Globally, there are approximately 1.8 million newly diagnosed cases of colorectal cancer (CRC) and nearly 900,000 deaths each year.
population screening can effectively reduce mortality, the relative risk of CRC screening ranges from 0.67 to 0.88, depending on the form, frequency and sex of screening.
, however, most CRC patients who are generally screened also have symptoms.
in the UK, less than 10 per cent of CRCs are screened and the rest are determined only after symptoms appear.
In many countries, patients with symptoms are first treated in primary care (community care) services, where the likelihood of cancer is assessed primarily by a general practitioner (GP), while routine diagnostic examinations in secondary care are colonoscopy, with occasional CT imaging or capsule endoscopy.
Fecal immunochemical testing (FIT), a good option for CRC prevention, was introduced in primary care in the UK in 2017 as a way to misdiagnose low-risk patients with low-risk symptoms of potential colorectal cancer, but there is little evidence of basic care.
health care providers in the south-west of England (population 4 million) were involved in the study, using a histogram of quantitative test results for fecal immunochemical tests.
from 1 June 2018 to 31 December 2018, a total of 3,890 patients aged ≥50 had low-risk symptoms of colorectal cancer and received a FIT.
threshold for fecal diagnosis is 10 μgHb/g, defined as positive.

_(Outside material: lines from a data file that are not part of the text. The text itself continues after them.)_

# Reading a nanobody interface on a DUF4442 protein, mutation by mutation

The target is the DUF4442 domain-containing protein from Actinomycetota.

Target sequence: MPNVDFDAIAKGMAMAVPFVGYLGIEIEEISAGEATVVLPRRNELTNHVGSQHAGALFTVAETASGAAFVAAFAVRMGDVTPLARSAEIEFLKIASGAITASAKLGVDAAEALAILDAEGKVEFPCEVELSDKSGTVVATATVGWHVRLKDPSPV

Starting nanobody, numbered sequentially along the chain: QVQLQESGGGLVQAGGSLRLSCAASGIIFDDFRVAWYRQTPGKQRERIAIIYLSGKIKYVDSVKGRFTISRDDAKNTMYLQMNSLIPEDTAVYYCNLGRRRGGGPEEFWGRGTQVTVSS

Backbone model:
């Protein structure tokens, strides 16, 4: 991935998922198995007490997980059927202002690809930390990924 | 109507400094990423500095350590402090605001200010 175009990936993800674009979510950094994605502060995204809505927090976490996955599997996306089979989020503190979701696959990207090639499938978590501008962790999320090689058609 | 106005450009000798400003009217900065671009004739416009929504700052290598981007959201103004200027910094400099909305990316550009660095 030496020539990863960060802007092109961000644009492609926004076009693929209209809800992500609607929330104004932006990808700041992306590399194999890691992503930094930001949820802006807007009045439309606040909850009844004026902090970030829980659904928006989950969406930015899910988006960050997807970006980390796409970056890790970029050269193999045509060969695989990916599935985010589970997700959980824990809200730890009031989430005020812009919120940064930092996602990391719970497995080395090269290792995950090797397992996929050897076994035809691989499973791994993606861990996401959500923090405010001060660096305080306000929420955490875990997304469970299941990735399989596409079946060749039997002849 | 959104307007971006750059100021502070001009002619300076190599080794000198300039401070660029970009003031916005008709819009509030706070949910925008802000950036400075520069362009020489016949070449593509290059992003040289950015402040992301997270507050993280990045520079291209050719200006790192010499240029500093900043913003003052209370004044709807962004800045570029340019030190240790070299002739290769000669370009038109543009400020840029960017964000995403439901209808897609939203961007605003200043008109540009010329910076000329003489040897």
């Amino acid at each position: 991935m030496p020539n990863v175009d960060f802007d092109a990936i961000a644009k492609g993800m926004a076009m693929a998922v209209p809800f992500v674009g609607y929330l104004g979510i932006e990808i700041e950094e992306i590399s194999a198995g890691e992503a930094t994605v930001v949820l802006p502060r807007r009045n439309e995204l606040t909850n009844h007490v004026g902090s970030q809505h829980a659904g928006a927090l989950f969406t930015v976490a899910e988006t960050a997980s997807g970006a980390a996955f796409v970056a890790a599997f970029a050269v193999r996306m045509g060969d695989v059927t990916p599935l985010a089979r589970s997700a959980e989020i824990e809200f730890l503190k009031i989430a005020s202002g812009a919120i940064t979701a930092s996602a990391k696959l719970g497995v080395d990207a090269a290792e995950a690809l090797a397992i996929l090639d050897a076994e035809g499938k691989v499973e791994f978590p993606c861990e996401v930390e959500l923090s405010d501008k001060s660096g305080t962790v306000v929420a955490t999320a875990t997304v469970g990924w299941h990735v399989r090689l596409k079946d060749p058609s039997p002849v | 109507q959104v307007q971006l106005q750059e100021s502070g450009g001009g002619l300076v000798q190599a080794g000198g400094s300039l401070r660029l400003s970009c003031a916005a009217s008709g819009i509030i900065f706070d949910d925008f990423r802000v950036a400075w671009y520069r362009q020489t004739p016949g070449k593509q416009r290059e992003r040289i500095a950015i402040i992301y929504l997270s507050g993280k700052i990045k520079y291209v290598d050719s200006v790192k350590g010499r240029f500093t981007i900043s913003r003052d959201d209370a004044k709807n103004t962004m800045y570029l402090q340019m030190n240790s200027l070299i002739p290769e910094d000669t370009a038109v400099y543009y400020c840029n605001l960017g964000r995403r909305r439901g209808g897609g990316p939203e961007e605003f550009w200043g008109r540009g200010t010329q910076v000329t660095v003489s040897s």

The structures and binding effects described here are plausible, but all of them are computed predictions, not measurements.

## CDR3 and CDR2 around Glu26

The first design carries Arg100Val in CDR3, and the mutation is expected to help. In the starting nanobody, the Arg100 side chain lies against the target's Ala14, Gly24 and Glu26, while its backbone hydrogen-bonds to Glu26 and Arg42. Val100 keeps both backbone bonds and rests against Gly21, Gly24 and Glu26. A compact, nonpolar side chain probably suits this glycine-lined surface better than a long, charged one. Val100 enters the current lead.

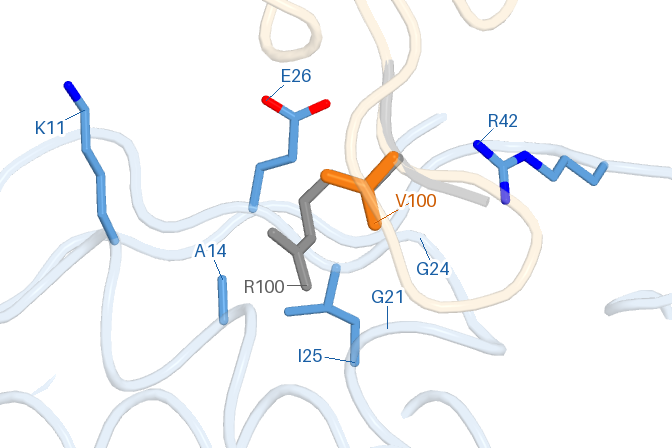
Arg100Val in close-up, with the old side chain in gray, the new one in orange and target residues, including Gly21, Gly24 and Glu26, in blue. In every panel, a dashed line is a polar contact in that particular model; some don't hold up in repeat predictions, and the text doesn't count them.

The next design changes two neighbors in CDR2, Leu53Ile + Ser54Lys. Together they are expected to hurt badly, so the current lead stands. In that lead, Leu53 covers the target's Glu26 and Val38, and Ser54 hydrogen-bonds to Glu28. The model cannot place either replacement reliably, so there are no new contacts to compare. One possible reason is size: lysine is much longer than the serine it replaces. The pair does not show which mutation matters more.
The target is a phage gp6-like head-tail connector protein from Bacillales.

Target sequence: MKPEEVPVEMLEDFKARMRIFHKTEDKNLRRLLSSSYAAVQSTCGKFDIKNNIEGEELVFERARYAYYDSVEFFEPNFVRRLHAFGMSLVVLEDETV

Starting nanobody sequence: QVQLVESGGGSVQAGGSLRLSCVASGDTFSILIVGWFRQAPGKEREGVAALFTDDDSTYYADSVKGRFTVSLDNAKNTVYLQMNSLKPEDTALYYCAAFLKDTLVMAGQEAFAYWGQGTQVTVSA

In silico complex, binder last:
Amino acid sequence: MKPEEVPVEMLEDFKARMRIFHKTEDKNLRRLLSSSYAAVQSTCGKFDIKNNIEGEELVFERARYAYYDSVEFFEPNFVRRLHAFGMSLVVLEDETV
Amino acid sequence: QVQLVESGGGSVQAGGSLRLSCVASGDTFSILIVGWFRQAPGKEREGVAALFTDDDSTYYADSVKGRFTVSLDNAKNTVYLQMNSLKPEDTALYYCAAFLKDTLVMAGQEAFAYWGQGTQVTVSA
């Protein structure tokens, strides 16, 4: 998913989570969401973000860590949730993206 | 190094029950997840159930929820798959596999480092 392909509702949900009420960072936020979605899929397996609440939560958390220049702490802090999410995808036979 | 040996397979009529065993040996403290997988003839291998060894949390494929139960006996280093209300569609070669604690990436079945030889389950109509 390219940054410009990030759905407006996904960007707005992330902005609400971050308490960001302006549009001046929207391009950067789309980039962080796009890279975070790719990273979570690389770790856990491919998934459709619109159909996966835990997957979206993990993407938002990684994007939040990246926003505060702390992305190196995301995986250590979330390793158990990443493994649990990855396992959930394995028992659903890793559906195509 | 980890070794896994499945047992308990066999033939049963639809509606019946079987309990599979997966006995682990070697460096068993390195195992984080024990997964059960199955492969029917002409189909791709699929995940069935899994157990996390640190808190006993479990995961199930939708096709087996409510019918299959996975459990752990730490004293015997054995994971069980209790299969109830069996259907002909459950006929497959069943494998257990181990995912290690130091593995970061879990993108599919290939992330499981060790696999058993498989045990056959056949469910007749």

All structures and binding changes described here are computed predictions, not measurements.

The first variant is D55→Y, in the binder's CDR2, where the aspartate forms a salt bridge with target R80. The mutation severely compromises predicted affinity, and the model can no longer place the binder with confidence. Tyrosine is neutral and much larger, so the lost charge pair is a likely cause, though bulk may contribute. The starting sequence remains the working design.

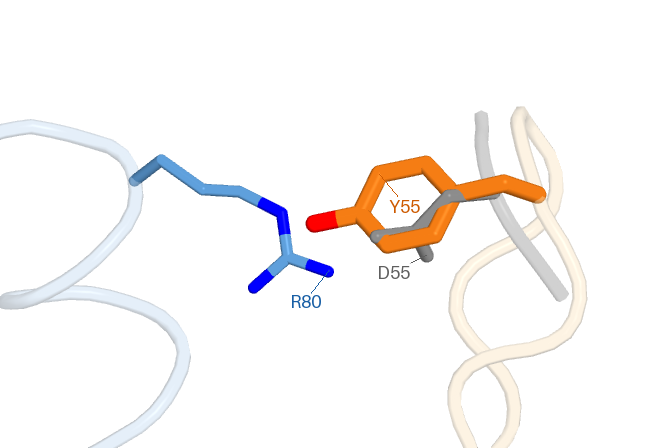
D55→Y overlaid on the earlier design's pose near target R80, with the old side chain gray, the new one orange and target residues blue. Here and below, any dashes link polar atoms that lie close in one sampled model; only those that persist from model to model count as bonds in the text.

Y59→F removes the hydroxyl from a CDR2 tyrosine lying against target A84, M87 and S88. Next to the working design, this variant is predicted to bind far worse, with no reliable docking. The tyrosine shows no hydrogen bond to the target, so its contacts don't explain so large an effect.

results showed that 618 (15.9%) patients tested positive and 458 (74.1%) patients were urgently referred to a specialist lower digestive tract (GI) service within three months.
43 of them were diagnosed with colorectal cancer within 12 months.

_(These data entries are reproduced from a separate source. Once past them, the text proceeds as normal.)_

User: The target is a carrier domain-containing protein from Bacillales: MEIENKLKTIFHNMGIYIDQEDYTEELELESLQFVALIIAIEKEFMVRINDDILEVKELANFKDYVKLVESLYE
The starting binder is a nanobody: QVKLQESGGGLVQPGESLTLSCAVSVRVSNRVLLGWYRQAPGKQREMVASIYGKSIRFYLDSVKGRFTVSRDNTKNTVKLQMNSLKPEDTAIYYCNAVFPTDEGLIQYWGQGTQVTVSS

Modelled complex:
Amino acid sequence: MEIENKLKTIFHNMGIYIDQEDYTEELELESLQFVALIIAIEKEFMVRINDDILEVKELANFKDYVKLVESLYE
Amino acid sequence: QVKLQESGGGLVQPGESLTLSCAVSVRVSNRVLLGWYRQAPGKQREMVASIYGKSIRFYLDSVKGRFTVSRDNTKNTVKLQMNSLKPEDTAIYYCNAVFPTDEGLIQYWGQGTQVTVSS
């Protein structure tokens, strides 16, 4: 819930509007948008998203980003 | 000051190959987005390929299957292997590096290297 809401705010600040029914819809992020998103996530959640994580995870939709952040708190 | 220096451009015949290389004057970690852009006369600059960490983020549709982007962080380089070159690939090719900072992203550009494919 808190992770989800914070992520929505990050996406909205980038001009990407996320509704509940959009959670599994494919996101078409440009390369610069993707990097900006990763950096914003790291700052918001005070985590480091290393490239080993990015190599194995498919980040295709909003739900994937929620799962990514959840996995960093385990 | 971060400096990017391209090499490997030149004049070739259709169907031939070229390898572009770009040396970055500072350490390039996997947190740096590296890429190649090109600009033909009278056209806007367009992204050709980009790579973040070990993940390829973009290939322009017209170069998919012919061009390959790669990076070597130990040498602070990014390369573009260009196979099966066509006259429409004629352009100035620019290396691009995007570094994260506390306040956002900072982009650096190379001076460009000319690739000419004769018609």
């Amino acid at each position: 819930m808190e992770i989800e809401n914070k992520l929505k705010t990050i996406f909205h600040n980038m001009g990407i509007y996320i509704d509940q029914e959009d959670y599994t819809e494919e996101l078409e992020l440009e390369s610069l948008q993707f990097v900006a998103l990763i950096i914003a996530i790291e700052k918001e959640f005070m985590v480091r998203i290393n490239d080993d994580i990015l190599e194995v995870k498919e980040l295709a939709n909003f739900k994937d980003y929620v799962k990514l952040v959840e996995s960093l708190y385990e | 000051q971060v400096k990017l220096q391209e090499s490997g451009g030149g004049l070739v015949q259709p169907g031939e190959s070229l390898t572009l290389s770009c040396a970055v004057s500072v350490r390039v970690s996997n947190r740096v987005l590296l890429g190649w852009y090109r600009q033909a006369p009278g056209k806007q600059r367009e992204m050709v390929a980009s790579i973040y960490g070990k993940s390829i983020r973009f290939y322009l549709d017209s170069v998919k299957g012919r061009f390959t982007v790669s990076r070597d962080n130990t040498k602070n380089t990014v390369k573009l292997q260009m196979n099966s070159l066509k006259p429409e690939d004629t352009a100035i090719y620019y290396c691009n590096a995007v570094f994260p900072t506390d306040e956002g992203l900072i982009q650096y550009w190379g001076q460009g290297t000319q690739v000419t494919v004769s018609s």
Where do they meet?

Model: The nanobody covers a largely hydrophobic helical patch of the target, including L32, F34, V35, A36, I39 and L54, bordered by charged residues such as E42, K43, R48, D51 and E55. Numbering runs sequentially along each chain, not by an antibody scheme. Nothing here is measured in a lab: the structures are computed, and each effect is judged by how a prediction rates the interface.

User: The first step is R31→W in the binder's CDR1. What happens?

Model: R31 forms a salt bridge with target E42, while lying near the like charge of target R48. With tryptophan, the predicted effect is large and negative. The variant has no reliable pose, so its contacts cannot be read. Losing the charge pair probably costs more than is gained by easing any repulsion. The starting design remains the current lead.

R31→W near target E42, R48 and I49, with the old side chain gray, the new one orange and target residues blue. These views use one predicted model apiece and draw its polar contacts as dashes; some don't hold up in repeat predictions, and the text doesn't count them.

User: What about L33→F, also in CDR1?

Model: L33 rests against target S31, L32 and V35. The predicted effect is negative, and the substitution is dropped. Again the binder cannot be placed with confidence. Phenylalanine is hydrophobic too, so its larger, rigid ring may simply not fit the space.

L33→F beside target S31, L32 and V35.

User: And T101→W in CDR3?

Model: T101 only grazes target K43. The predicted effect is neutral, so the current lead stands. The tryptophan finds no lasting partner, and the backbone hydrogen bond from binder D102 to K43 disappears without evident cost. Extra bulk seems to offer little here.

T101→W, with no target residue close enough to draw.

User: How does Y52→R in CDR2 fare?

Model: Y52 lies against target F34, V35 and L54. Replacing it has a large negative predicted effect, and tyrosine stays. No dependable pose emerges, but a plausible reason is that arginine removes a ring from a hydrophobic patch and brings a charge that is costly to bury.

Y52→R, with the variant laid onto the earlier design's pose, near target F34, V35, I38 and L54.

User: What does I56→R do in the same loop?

3272 patients tested negative for FIT-tested patients and a further 3272 patients in the diagnostic flowchart, and 324 (9.9%) patients had an emergency referral within three months.
eight people were diagnosed with colorectal cancer in 12 months.
results showed a positive prediction of 7.0% and a negative prediction of 99.8%.
sensitivity was 84.3 per cent and specificity was 85.0 per cent.
ALC area (area under the ROC curve) is 0.92.
threshold of 37 μgHb/g in feces can identify individual patients with a 3% risk of cancer.
, the results showed that FIT did well in classifying patients with low-risk symptoms of colorectal cancer in primary care.